Data Protection Chiefs Warn European Commission

Data Protection Chiefs Warn European Commission

Since the European Commission adopted the EU-U.S. Privacy Shield in 2016, replacing Safe Harbor, more than 2,000 companies have signed up for the new framework to avoid infringing on European privacy rights. Now that framework is up for its first review this September in the United States, and the EU’s data privacy chiefs, or Article 29 Working Party (WP29), have issued their strong views and recommendations to the EC.

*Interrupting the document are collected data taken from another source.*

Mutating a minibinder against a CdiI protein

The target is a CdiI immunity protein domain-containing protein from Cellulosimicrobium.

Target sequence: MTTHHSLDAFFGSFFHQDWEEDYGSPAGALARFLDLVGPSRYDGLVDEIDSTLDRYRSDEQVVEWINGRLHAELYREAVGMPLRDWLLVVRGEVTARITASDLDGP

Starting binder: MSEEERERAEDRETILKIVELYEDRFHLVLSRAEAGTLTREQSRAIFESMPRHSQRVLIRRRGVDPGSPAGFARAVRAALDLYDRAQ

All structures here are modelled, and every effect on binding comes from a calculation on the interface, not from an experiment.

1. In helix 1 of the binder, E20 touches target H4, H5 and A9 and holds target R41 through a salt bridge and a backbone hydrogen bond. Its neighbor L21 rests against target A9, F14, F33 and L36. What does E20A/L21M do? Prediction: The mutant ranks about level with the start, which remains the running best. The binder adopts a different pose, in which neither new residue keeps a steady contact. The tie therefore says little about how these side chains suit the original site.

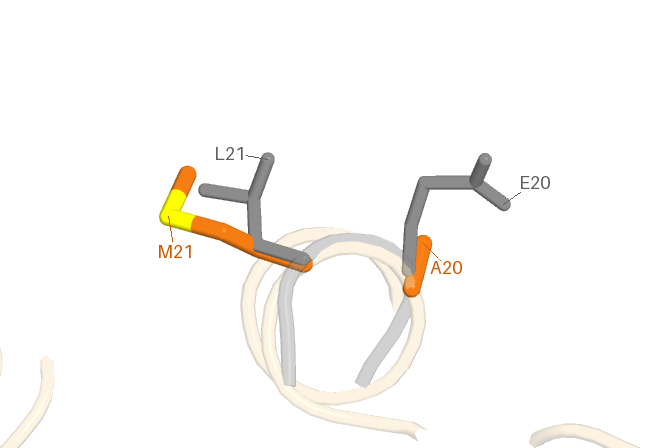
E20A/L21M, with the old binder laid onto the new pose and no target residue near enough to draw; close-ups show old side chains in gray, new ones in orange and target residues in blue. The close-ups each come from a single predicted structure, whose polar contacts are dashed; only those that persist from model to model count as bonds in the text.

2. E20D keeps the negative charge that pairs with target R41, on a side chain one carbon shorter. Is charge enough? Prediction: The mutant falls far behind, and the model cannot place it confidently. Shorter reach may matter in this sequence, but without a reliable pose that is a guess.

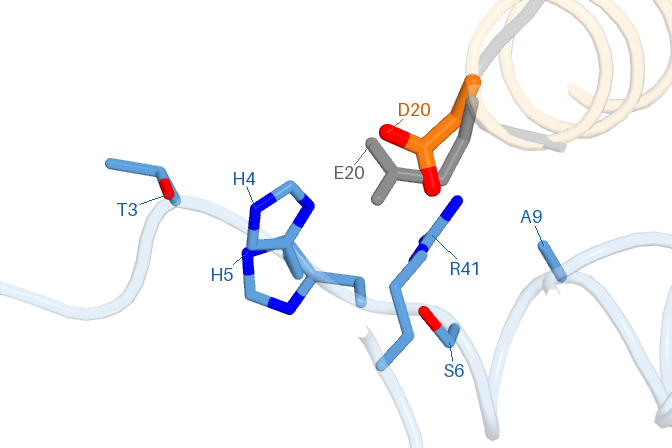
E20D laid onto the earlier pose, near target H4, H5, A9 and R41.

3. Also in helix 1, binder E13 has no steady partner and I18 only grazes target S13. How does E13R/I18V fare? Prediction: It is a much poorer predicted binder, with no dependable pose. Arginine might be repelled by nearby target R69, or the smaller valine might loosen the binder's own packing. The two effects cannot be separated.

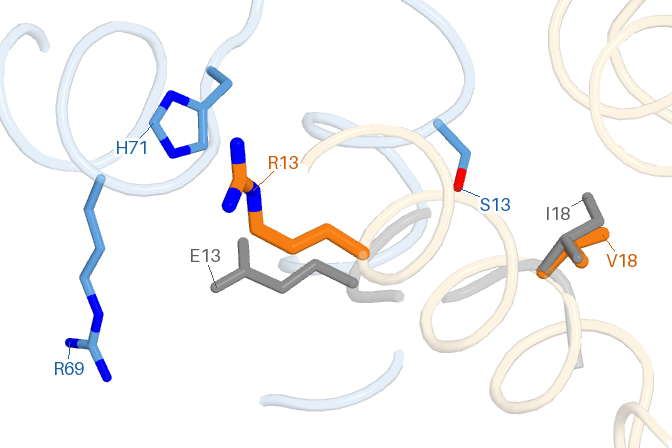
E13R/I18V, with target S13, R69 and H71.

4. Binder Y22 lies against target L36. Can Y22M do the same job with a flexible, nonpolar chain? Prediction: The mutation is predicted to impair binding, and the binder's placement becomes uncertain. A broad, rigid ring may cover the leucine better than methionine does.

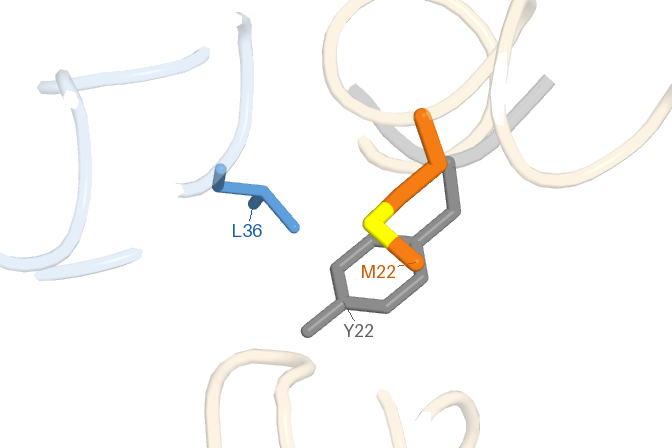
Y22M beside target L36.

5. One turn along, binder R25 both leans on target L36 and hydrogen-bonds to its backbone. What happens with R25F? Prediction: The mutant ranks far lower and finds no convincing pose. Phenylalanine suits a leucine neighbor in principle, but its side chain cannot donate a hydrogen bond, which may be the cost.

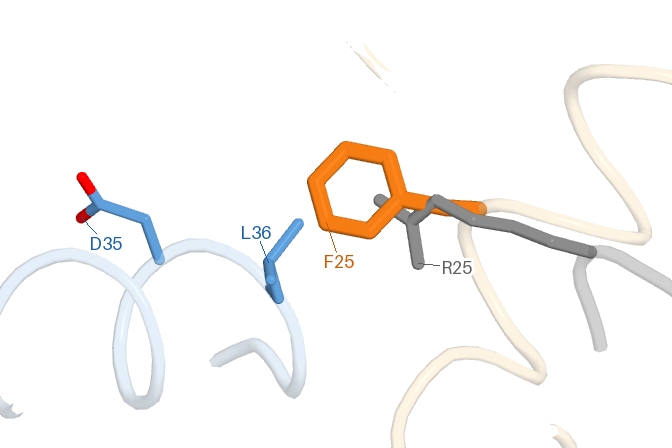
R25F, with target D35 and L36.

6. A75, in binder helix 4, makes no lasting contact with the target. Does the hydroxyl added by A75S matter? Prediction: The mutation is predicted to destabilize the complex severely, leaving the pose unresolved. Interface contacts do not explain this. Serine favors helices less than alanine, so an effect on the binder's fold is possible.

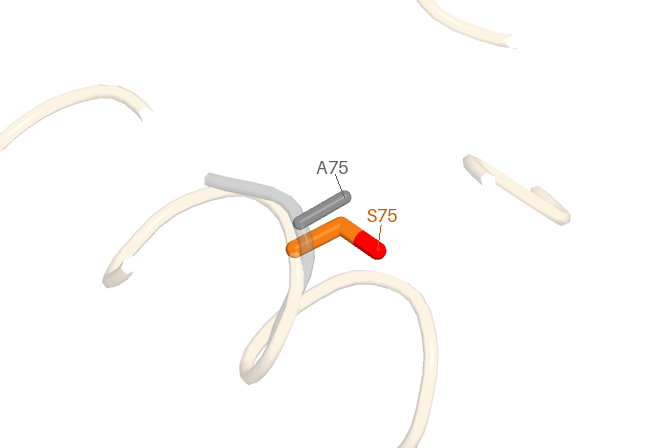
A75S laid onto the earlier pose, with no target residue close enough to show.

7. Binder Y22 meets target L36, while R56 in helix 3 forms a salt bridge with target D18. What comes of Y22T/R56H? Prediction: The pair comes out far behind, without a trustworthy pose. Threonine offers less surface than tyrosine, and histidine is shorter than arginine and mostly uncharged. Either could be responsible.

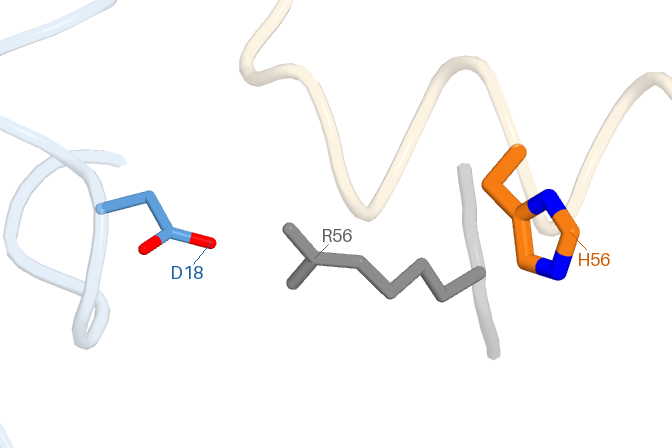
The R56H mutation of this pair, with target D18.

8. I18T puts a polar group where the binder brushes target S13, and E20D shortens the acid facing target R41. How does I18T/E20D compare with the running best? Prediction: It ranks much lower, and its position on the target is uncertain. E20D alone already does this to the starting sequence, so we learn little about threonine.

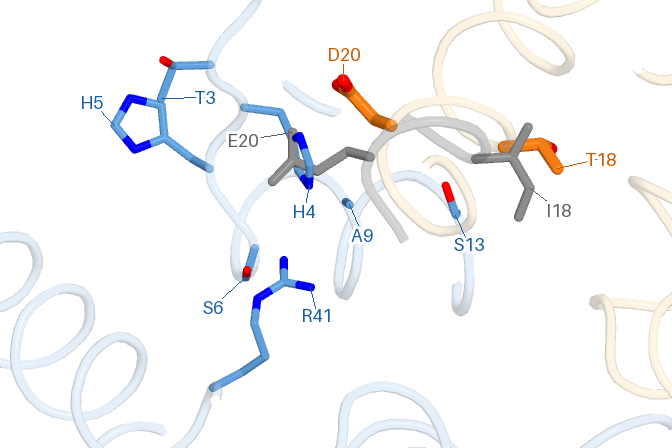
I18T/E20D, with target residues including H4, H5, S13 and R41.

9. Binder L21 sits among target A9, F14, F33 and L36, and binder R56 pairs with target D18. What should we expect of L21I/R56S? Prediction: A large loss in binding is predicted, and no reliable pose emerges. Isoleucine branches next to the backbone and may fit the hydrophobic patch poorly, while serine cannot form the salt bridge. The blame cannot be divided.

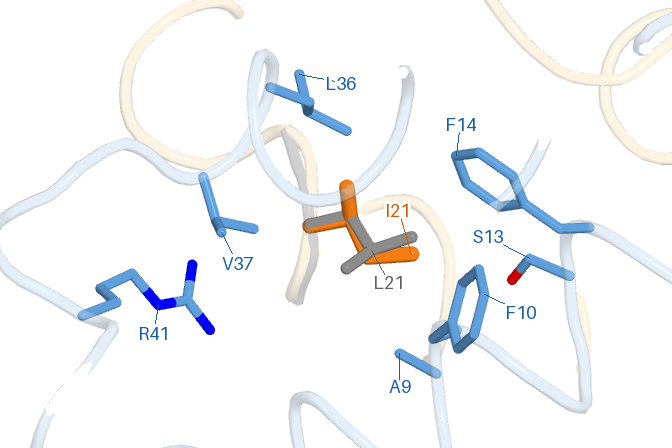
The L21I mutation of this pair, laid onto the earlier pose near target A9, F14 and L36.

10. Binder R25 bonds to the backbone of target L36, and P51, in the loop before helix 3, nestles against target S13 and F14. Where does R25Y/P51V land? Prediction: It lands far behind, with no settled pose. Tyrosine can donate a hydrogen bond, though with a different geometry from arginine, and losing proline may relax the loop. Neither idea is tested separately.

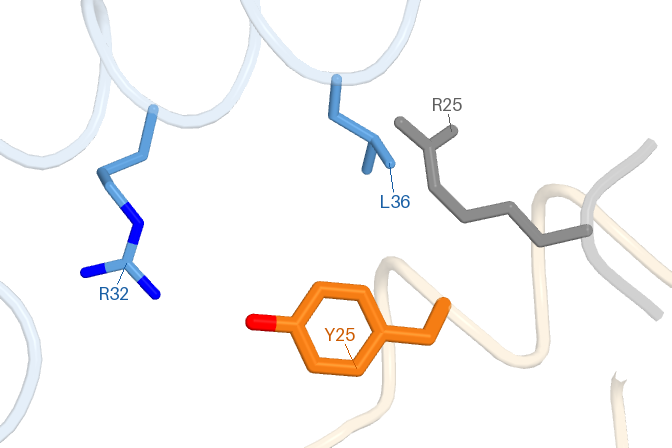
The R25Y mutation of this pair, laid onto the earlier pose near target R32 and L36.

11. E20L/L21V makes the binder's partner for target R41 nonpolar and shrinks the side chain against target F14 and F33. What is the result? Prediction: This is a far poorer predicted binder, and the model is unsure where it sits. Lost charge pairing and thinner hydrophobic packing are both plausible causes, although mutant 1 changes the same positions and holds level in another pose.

Per a Tech Crunch report, the DP chiefs’ published concerns are “a warning shot across the bow of the executive body of the Union.” They do not want the EC “to try to make the review a pantomime, tick-box exercise.” Instead, the group wants a complete and thorough assessment of the Privacy Shield, which has already had its critics and legal challenges. Plus, says Tech Crunch, it’s an arrangement that is particularly precarious with a new U.S. president with well-known views on the rights of non-Americans. This is reflected in the WP29’s published statement.

“Regarding the law enforcement and national security part, the WP29 has questions relating in particular to the latest developments of US law and jurisprudence in the field of privacy. The WP29 also seeks, inter alia, precise evidence to show that bulk collection, when it exists, is ‘as tailored as feasible,’ limited and proportionate.”

The WP29 also included in its statement a recommended list of U.S. authorities that should be invited to participate in the Joint Review.

An EC spokesman responded to this statement with its own to Tech Crunch:

“We will take this input into account in our preparations of the review. It is already foreseen by the Commission’s adequacy decision (Privacy Shield decision) that the data protection authorities will participate in the review.”

WP29 acknowledges that even more questions may arise during the scheduled two- to three-day process. During this time, a number of areas are expected to be covered, again per Tech Crunch, among them reviewing how U.S. companies comply with their data protection obligations and the mechanisms in place to ensure complaints are handled swiftly.